- _PROVIDED DATA_
◇ ◇ ◇ ◇ ◇
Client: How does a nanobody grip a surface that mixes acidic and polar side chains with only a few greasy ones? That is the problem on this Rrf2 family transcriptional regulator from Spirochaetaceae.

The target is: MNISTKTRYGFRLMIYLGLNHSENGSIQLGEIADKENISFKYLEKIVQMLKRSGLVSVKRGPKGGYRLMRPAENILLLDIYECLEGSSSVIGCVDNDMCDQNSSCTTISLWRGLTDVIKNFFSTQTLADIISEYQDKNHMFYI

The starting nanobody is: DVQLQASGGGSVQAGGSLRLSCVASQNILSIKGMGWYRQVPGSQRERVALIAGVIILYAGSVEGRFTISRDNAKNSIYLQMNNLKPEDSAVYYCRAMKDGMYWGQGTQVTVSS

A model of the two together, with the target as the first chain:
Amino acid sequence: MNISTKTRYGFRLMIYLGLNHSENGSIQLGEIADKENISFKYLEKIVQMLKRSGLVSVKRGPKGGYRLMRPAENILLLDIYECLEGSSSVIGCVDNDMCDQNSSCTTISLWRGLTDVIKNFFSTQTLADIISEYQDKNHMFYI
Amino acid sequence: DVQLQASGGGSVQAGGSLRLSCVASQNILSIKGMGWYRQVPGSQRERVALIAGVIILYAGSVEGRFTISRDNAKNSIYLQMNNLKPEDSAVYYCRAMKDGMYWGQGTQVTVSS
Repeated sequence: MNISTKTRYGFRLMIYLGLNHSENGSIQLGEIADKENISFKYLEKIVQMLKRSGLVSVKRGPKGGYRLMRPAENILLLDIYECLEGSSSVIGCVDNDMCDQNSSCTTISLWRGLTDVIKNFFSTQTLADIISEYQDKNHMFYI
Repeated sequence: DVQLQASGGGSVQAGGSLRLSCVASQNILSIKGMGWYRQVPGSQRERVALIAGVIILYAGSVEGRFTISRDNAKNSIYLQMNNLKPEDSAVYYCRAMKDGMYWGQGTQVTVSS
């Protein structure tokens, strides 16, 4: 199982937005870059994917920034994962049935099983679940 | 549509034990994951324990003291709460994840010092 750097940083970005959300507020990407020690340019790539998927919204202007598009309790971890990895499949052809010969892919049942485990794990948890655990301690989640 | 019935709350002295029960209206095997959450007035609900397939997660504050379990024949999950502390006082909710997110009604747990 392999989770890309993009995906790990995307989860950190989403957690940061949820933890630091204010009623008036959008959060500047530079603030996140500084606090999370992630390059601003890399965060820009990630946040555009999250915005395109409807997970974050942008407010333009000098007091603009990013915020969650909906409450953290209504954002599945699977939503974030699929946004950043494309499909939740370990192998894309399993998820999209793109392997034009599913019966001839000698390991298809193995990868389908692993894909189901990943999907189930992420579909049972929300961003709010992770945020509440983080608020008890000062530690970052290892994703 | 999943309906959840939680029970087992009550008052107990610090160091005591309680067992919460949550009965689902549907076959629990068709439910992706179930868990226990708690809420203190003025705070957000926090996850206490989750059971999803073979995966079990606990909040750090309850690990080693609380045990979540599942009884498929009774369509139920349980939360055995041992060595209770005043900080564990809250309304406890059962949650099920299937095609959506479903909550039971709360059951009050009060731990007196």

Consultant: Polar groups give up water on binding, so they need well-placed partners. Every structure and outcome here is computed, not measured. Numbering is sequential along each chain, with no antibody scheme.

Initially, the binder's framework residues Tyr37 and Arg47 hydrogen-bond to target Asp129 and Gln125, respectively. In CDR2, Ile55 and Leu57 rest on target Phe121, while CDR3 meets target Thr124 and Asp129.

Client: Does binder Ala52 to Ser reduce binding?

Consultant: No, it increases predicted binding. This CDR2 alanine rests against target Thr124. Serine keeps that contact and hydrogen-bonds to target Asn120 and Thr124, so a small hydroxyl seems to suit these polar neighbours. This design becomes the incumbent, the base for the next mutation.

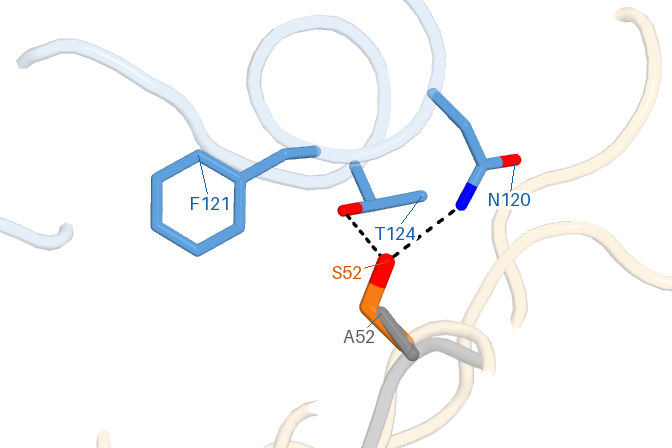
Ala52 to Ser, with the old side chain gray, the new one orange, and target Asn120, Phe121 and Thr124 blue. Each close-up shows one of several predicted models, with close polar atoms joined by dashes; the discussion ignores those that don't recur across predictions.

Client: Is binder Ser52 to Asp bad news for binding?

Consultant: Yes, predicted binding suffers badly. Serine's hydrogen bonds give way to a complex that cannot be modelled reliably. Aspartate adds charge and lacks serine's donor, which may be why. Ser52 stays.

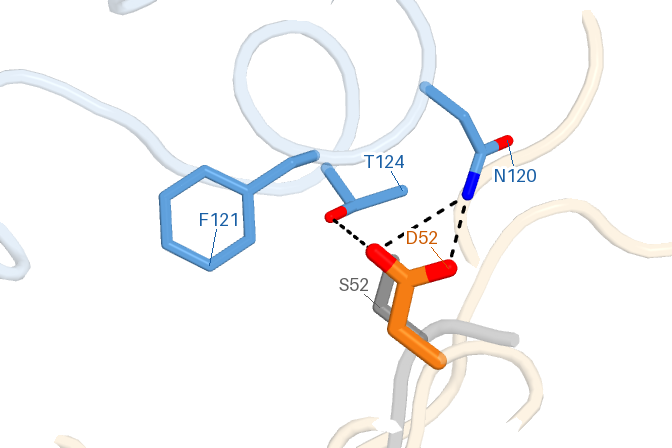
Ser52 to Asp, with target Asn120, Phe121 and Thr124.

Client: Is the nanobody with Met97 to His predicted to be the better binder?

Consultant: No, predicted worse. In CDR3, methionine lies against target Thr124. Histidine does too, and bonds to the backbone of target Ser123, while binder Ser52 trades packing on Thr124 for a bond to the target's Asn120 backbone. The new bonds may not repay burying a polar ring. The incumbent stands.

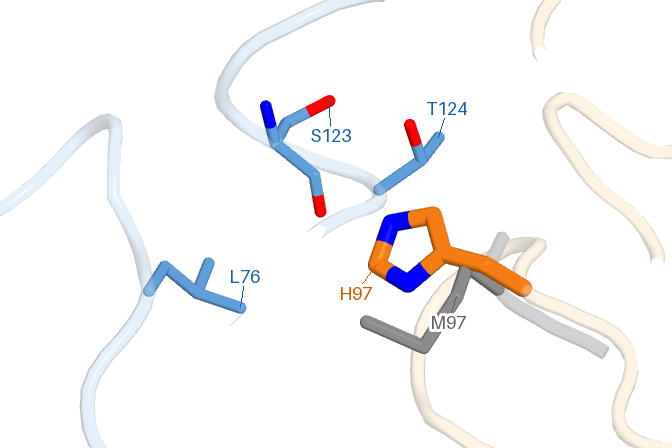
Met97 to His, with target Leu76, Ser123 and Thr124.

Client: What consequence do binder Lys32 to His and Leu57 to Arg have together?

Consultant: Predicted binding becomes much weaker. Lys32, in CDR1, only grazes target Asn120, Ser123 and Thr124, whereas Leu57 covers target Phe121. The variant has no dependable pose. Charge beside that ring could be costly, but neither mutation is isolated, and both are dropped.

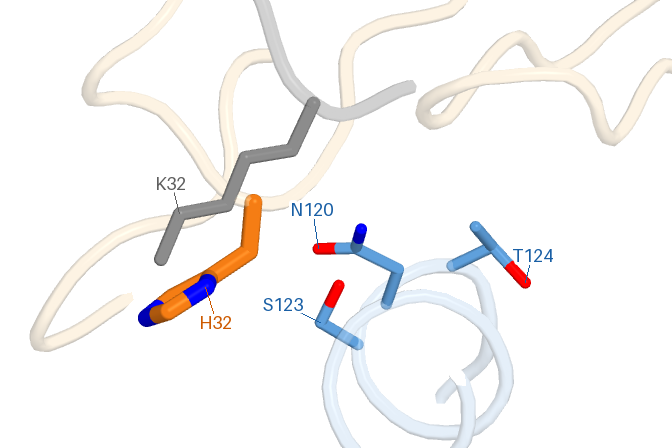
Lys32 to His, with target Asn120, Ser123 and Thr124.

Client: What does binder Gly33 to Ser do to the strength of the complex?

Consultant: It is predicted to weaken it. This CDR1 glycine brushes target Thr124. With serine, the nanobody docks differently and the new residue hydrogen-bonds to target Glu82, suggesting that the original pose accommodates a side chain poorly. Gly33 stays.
◇ ◇ ◇ ◇ ◇
- _TASK_
Scan the records for the word "binder" and copy every line where it is found.

- _RESPONSE TO THE EXERCISE_
Initially, the binder's framework residues Tyr37 and Arg47 hydrogen-bond to target Asp129 and Gln125, respectively. In CDR2, Ile55 and Leu57 rest on target Phe121, while CDR3 meets target Thr124 and Asp129.
Client: Does binder Ala52 to Ser reduce binding?
Client: Is binder Ser52 to Asp bad news for binding?
Client: Is the nanobody with Met97 to His predicted to be the better binder?
Consultant: No, predicted worse. In CDR3, methionine lies against target Thr124. Histidine does too, and bonds to the backbone of target Ser123, while binder Ser52 trades packing on Thr124 for a bond to the target's Asn120 backbone. The new bonds may not repay burying a polar ring. The incumbent stands.
Client: What consequence do binder Lys32 to His and Leu57 to Arg have together?
Client: What does binder Gly33 to Ser do to the strength of the complex?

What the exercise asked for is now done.